3. Small pieces de- and re-hydrate better than large.
4. Cook everything completely to release juices for thorough dehydration and to prevent spoilage.
The above steps, while great for dehydrating, conspire to make dishes look like unappetizing slop. The same is true for the following, but I think es schmeckt! You can certainly change the chop and doneness for at-home eating.

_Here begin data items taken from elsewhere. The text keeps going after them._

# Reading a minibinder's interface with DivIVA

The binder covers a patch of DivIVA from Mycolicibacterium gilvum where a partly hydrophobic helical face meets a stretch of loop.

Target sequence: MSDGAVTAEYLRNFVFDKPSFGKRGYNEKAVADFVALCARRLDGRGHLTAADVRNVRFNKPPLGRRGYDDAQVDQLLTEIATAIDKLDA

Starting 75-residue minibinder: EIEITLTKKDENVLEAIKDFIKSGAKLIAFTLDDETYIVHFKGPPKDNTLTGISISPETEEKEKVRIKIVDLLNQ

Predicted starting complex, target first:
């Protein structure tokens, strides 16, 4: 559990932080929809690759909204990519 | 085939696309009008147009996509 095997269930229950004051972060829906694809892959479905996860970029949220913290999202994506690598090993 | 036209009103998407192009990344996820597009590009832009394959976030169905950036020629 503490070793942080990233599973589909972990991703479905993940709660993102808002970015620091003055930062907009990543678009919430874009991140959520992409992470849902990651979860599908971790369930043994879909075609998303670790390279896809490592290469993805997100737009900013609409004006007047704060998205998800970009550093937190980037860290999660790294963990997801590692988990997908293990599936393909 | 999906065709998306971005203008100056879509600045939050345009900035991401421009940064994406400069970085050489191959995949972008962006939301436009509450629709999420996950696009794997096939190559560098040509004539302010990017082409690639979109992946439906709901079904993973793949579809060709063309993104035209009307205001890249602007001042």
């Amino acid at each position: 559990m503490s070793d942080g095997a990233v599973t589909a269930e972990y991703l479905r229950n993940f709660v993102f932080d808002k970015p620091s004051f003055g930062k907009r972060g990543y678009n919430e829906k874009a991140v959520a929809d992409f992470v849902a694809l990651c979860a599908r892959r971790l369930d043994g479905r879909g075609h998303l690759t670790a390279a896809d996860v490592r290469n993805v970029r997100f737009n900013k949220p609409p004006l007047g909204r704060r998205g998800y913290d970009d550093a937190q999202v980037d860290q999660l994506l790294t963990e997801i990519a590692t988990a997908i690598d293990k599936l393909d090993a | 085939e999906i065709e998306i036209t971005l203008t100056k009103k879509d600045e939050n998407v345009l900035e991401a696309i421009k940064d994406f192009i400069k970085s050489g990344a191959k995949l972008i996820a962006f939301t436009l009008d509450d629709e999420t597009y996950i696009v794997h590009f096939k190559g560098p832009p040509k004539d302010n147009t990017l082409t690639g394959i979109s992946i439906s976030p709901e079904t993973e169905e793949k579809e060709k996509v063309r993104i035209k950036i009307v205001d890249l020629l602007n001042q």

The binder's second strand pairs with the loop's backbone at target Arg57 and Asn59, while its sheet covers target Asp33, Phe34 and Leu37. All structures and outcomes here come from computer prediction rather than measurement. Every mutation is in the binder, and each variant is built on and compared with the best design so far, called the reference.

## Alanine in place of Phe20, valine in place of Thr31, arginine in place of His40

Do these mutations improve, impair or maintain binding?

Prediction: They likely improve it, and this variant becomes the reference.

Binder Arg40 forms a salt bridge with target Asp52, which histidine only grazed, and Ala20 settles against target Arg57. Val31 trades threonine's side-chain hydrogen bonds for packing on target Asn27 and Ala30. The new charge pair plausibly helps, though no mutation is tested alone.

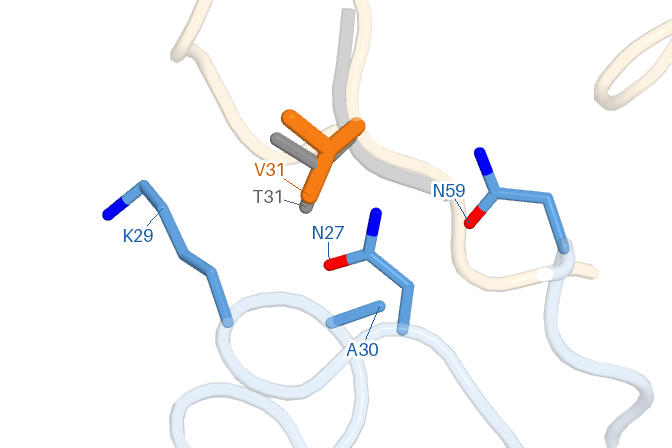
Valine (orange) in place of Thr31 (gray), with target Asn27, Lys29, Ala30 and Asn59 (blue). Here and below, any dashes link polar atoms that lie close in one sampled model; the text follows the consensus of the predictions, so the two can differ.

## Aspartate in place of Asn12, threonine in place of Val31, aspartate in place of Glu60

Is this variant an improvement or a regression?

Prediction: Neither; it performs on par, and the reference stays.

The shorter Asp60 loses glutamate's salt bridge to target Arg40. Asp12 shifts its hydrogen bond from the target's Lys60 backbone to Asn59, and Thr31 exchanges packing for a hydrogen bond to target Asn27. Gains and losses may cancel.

(Note that measurements are approximate; I was adding and adjusting as I went. You'll also notice that there's no salt; this was absent-mindedness, but it tasted seasoned enough from the brats, cheese, and salted butter. I also didn't make a proper roux because I'm lazy. Improv!)
Cheddar Beer-Brat Stew
(I'm tempted to dub it MandelBrats, in honor of the recently late mathematician.)
2 12-oz beers
About 1 lb bratwurst (my package had 5)
1 large onion, finely diced
Enough butter to saute about 1 cup of each:
cauliflower (finely diced)
carrots (finely diced)
peas
1 scant cup whole-wheat cous cous
1/3 cup whole wheat flour
2 tablespoons dry mustard
1 cup milk
1/2 lb sharp cheddar cheese, grated
1 apple, diced
Puncture the brats so they don't asplode, and lay them along with the diced onion in a large stock pot or Dutch oven. Cover entirely with beer. (I used Long Trail Ale, in honor of the outstanding Cheddar Beer Soup they serve at their Vermont brewery, and in honor of it being in our fridge.) Bring to a boil, and set to simmer until the brats are cooked through and the onions are soft.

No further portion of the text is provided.